Утром, как всегда, Андрей Александрович Краевский принимал посетителей и журналистов. В эти часы к редактору «Отечественных записок» ездили без приглашения.
Хозяин встречал гостей в обширном кабинете, сплошь заставленном книжными шкафами затейливого устройства. Огромный письменный стол в свою очередь свидетельствовал о самобытных вкусах хозяина: на столе громоздились полки и полочки, а искусная резьба ловко прикрывала множество потайных отделений. Корректуры и рукописи были разложены в образцовом порядке. Обилие рукописей наглядно говорило посетителю о том, что такой могучий поток поэзии и прозы мог хлынуть только в лучший из столичных журналов.

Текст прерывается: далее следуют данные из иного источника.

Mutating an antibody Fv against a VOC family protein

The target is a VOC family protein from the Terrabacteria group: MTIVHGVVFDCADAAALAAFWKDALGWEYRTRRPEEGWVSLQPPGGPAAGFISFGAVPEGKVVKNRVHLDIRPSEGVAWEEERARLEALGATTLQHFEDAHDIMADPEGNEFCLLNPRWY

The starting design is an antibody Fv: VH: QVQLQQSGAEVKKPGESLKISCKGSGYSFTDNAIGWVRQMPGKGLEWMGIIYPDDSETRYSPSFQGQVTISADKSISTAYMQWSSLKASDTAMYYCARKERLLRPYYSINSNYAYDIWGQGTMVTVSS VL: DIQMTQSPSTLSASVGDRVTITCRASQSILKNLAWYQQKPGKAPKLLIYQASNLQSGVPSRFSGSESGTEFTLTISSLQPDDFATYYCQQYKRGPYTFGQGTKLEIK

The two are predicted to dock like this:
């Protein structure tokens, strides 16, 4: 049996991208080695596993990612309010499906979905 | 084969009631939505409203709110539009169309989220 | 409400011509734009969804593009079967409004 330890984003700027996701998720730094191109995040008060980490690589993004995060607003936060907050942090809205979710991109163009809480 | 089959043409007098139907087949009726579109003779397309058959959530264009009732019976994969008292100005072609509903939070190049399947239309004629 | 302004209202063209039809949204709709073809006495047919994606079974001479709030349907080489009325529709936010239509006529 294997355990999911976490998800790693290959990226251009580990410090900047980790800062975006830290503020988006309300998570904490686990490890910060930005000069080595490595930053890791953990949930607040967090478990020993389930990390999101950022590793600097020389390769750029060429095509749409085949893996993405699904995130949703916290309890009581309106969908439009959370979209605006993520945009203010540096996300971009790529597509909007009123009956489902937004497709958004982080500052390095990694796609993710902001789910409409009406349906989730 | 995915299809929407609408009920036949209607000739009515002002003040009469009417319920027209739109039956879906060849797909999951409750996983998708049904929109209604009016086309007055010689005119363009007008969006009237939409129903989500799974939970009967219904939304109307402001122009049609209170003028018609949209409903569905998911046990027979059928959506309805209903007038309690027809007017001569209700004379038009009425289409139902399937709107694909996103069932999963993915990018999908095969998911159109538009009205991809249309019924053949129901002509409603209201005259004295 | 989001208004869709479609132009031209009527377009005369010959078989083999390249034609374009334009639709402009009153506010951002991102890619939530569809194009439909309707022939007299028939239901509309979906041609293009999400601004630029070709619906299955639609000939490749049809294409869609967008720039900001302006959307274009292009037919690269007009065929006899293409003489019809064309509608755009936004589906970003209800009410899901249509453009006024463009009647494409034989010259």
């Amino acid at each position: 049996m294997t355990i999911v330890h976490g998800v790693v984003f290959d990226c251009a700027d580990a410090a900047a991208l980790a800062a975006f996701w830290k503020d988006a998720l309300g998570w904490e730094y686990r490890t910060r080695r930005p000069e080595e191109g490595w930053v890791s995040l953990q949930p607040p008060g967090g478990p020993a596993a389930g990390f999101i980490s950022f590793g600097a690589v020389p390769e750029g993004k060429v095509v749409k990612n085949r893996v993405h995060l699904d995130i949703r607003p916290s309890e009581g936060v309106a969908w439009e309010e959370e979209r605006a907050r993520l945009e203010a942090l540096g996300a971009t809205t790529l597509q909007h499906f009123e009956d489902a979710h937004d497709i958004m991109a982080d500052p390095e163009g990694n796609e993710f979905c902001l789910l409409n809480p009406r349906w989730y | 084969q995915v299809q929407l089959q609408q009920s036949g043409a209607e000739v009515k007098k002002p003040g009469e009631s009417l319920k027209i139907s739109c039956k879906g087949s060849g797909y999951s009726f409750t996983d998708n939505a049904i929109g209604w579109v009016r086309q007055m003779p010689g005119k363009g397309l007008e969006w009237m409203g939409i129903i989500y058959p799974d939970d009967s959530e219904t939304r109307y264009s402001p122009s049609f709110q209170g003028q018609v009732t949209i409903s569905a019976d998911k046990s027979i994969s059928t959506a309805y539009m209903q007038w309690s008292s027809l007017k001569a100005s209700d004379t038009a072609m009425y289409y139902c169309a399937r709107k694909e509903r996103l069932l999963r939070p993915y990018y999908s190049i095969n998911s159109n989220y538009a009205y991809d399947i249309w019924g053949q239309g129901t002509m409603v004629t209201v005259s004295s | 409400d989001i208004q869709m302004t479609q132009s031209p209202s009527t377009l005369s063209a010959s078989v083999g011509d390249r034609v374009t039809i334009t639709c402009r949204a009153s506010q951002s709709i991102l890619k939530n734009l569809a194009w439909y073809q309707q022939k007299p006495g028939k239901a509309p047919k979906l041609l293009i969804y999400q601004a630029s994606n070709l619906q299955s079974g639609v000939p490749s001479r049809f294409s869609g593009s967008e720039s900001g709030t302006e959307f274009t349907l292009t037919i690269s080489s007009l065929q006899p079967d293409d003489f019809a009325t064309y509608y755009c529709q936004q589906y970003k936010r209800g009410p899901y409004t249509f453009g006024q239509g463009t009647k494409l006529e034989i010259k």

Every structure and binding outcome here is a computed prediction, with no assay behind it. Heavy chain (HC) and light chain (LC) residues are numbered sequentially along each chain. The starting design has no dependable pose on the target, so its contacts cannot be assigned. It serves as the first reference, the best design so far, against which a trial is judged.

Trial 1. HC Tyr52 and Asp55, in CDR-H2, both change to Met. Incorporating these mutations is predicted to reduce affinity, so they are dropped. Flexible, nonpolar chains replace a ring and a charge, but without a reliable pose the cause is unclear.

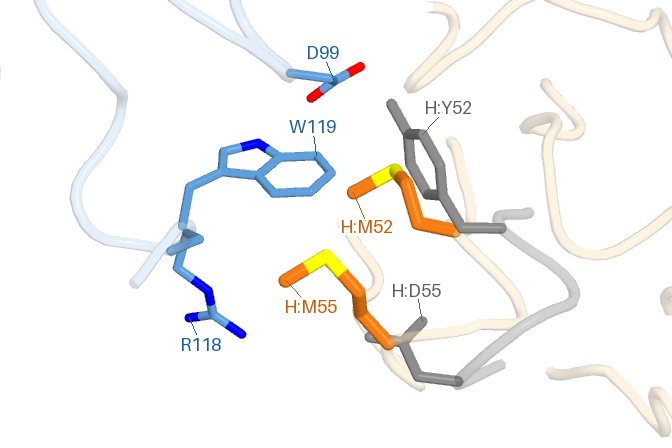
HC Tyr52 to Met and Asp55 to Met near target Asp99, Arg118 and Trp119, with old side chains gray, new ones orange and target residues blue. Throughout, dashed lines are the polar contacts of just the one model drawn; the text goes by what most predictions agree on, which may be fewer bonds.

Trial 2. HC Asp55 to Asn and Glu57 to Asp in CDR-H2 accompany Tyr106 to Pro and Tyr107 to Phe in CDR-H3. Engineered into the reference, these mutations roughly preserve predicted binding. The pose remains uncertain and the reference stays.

Андрей Александрович носил черный, чуть не до пят, сюртук вполне солидного, но тоже несколько экстраординарного покроя. Голова его была покрыта черной шелковой шапочкой, приличной более ученому мужу, чем журналисту.

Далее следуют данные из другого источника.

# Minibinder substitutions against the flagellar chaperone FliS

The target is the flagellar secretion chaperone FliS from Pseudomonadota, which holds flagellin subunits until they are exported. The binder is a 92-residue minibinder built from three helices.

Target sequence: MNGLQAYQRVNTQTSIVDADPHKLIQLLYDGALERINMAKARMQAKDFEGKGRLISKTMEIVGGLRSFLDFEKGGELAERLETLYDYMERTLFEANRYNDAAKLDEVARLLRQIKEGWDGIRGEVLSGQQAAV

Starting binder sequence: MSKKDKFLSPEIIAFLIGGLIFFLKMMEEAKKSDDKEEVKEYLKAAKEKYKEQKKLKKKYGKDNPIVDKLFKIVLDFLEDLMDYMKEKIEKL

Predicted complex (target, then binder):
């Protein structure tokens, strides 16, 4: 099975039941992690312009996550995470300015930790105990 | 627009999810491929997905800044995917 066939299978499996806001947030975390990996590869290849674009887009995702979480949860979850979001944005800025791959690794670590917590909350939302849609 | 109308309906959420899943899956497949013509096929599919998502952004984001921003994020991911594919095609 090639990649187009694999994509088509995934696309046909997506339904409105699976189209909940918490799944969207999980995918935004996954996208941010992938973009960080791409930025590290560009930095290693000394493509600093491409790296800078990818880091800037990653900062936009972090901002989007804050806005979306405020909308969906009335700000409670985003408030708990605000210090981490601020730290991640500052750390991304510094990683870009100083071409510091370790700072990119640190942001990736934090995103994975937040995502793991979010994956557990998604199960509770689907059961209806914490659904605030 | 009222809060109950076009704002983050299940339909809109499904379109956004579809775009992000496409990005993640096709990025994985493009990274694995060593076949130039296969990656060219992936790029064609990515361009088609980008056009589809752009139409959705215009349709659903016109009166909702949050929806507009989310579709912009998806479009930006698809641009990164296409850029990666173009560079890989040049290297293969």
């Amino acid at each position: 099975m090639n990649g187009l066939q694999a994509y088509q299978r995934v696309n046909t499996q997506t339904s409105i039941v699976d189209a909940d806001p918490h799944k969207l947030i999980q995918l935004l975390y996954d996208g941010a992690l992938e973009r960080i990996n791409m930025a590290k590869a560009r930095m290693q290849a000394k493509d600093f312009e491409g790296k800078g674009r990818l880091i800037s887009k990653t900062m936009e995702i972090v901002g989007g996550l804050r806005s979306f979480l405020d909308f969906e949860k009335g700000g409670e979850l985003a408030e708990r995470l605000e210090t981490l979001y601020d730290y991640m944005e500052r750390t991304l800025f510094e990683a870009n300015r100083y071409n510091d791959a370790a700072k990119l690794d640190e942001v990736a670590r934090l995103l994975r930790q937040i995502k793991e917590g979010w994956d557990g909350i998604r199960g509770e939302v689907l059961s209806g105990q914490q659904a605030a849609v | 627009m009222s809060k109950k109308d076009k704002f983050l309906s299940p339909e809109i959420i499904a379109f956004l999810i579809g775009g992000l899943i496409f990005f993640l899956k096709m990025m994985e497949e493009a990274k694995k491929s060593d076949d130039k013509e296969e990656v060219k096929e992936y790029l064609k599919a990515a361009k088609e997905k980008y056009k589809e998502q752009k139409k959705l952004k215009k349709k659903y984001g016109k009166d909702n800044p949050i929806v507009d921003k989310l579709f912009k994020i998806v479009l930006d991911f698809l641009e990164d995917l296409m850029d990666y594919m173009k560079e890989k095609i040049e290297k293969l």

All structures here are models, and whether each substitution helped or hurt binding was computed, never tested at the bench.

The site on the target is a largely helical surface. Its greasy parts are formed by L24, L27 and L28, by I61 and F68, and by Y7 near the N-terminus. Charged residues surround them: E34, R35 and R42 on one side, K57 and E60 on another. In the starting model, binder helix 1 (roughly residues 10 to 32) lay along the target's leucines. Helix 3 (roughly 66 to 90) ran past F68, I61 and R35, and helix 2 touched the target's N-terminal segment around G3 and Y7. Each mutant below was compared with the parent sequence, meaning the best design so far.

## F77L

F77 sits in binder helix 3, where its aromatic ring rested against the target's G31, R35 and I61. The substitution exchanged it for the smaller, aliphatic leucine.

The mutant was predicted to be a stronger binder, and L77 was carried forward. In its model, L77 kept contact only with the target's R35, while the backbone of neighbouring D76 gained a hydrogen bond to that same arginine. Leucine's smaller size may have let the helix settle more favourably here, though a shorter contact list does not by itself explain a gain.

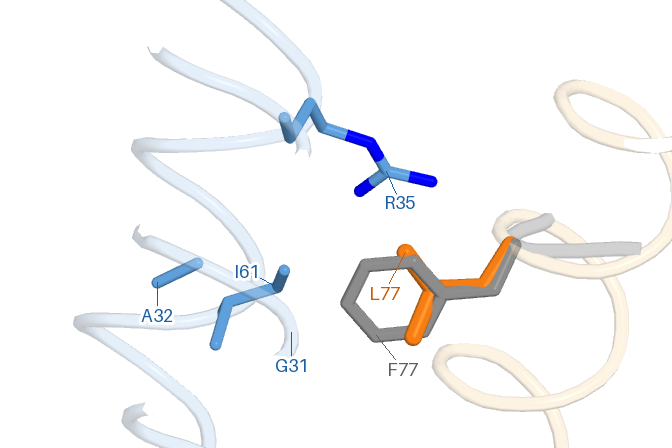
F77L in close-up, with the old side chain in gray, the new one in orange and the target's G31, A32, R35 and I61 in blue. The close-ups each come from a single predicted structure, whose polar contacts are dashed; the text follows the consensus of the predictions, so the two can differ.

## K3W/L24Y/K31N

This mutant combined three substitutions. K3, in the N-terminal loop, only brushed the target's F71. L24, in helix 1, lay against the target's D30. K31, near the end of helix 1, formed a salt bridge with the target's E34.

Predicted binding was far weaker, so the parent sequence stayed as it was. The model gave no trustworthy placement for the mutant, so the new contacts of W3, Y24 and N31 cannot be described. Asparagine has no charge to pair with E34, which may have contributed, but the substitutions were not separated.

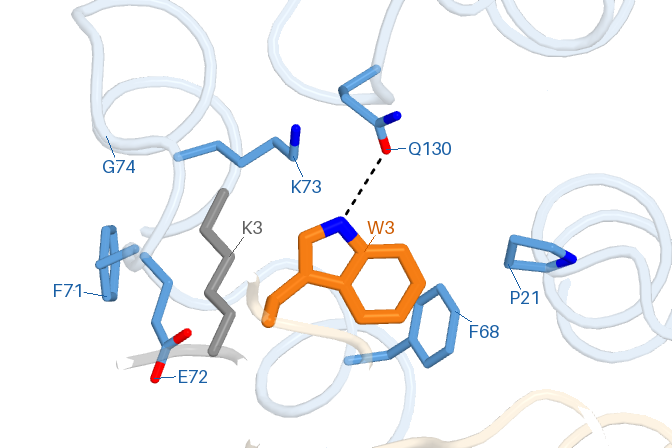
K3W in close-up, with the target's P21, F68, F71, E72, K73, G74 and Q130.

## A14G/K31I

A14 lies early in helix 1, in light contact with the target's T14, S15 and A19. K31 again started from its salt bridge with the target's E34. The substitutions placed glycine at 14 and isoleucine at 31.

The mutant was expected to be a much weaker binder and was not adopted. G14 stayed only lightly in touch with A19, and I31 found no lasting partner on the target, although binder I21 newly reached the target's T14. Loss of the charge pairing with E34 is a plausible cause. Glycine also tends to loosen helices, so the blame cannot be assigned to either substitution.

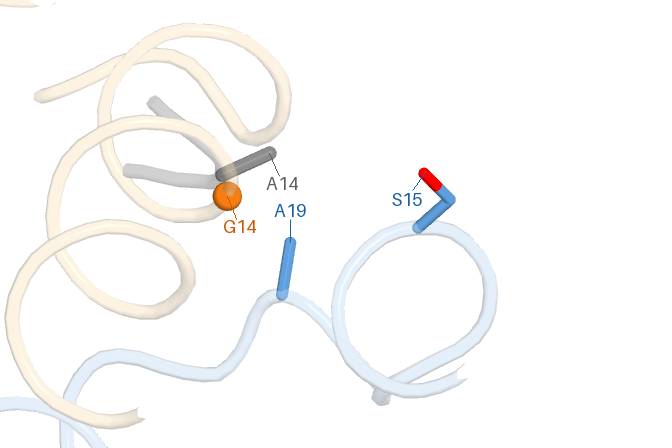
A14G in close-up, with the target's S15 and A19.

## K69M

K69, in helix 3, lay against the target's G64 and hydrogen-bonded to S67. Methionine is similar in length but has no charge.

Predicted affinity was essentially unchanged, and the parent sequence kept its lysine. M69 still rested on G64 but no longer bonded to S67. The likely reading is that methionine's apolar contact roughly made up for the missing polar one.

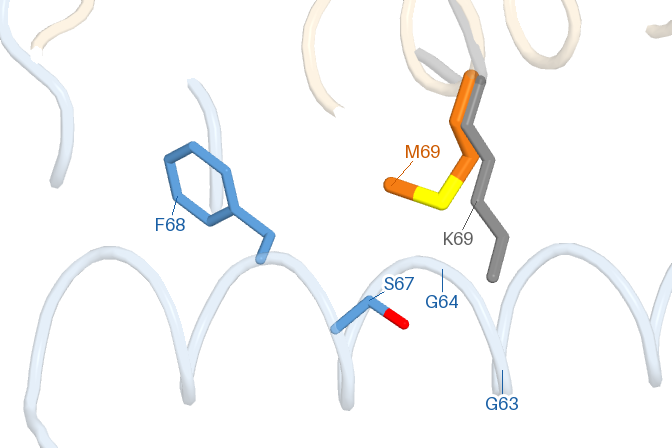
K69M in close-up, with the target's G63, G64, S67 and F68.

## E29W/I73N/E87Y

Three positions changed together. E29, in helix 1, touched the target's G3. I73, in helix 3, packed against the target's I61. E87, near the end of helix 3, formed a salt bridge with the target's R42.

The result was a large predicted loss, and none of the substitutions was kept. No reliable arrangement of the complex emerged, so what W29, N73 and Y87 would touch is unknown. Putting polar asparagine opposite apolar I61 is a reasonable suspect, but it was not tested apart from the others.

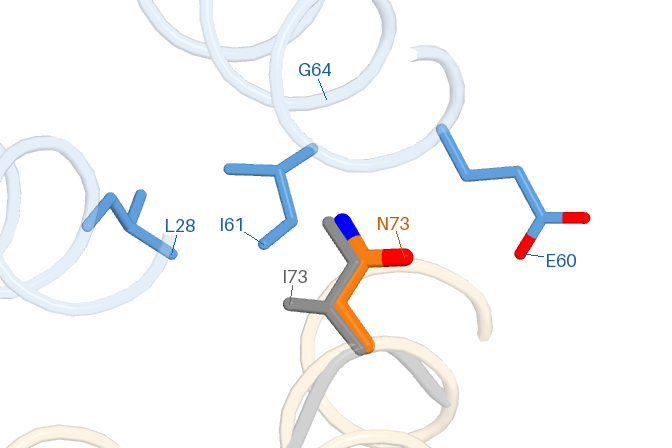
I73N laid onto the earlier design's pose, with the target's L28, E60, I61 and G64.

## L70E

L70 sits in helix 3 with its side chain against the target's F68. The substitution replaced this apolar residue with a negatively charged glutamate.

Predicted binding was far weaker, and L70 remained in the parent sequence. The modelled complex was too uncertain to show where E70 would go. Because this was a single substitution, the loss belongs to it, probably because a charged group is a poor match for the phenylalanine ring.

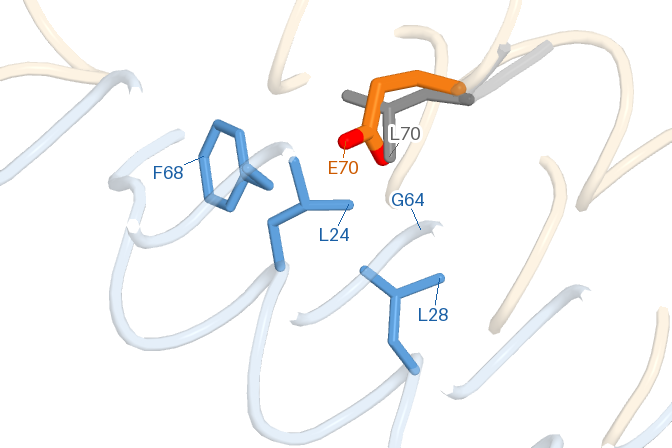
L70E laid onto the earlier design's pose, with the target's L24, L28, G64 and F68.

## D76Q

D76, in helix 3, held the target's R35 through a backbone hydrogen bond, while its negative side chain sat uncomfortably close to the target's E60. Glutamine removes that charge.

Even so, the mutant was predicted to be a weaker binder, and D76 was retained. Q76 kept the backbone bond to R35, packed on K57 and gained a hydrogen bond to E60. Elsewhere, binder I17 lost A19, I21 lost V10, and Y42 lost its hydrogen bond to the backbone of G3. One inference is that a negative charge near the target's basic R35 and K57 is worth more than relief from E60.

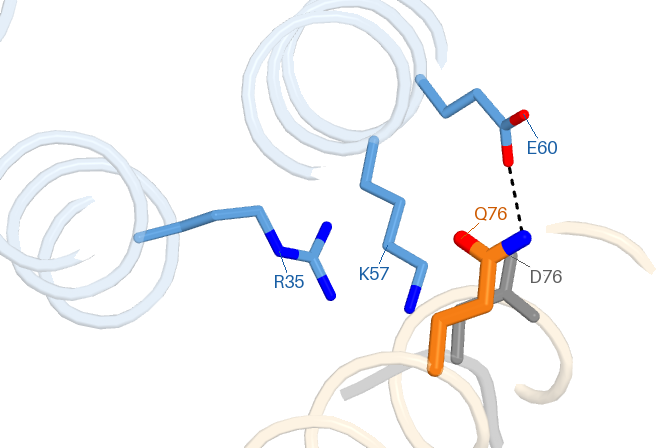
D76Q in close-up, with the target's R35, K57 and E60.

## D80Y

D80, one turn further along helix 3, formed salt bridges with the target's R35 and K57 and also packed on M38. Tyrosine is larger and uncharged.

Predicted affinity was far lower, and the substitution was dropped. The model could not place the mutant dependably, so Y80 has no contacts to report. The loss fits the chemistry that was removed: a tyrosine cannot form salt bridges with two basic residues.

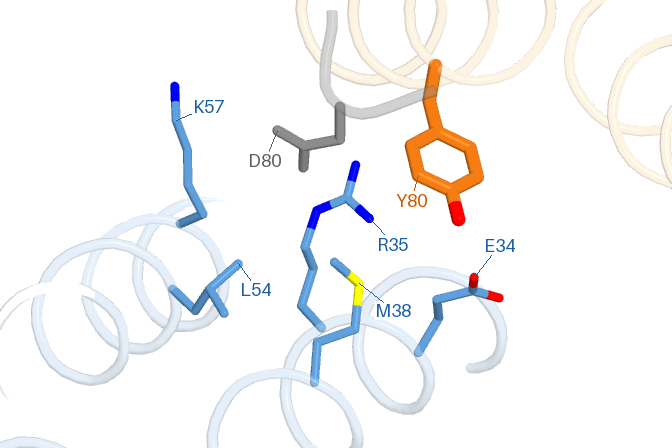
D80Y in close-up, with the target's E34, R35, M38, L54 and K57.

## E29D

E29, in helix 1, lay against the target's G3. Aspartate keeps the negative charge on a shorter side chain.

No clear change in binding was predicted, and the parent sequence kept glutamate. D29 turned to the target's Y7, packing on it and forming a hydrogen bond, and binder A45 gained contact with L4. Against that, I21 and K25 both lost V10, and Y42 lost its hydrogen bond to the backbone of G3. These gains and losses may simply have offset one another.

В костюме редактора «Отечественных записок», как и во всей обстановке кабинета, чувствовалась полная независимость от общепринятых образцов, однако в этом не было ни малейшего намека на легкомыслие.

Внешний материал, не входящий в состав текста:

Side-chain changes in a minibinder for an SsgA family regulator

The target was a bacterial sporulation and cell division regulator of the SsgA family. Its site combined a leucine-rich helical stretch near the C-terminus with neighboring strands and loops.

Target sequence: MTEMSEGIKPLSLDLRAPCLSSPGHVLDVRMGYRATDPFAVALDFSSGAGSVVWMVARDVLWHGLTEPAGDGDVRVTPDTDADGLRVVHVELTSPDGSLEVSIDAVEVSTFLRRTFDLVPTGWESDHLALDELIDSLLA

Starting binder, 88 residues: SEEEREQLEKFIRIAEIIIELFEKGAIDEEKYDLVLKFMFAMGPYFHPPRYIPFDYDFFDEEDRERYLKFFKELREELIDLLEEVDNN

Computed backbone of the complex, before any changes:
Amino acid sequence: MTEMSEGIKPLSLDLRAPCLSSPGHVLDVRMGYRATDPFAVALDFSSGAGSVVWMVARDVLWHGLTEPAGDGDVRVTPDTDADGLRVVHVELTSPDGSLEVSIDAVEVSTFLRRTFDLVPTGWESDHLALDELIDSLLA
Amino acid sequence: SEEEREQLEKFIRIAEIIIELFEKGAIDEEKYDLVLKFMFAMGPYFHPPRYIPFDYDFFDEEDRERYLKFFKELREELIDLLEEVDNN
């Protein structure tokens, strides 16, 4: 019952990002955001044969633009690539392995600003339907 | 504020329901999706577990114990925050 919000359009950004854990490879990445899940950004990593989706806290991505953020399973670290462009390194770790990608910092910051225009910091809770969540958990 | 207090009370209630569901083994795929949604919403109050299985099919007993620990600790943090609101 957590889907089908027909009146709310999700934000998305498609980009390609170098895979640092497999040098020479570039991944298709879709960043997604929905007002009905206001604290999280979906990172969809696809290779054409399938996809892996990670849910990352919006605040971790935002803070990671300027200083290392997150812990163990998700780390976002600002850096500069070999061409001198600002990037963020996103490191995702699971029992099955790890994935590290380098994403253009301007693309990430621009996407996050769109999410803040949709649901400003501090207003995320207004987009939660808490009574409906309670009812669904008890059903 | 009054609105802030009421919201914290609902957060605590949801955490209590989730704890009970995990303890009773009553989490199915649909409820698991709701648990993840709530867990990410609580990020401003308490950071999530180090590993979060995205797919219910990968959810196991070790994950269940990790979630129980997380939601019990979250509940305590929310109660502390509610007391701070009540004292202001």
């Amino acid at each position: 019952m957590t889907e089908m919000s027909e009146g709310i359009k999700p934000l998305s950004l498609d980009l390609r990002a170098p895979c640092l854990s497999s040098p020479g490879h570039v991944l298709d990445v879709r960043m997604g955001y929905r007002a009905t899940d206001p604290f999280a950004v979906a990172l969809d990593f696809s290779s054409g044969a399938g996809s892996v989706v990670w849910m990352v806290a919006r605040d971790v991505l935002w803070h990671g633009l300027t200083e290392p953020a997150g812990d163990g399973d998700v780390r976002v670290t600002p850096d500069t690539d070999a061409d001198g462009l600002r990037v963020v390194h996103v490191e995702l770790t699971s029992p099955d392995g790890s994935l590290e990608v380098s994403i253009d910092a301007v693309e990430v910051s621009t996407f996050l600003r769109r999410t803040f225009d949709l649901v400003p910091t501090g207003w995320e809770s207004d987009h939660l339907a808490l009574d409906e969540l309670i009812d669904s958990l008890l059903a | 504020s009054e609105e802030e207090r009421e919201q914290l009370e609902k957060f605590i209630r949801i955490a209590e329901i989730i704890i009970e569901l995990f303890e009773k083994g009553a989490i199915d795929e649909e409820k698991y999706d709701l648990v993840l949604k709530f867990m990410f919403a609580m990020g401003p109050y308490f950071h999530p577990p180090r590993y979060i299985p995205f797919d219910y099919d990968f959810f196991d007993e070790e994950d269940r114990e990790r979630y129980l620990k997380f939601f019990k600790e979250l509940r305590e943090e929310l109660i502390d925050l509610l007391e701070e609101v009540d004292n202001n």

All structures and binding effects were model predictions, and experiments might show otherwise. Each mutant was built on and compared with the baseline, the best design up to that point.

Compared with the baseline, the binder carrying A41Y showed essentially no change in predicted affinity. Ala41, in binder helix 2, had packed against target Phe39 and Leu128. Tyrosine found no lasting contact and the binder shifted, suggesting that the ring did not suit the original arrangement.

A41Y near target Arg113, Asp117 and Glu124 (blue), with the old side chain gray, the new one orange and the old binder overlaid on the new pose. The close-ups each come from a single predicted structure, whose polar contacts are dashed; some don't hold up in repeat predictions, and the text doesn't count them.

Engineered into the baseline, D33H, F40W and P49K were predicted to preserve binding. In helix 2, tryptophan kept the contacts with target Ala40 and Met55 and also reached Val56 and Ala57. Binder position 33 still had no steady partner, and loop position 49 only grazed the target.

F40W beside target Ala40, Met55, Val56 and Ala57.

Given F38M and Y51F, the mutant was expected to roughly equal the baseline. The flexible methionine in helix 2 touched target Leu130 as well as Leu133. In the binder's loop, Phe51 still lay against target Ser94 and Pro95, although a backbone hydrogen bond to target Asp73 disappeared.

Злые языки утверждали, что покрой сюртука, шелковую шапочку и даже фасоны мебели Андрей Александрович заимствовал от князя Одоевского. Но Владимир Федорович Одоевский, известный своей ученостью, литературными и музыкальными талантами, а также неуемной страстью к изобретательству, оставался всего лишь вкладчиком «Отечественных записок», хотя бы и весьма почтенным. Андрей же Александрович, едва достигнув тридцати лет, уже метил в литературные генералы. Правда, был он еще не по-генеральски сухопар, зато в голосе его прорывались внушительные, почти басовые ноты, а на висках уже обозначилась серебристая проседь.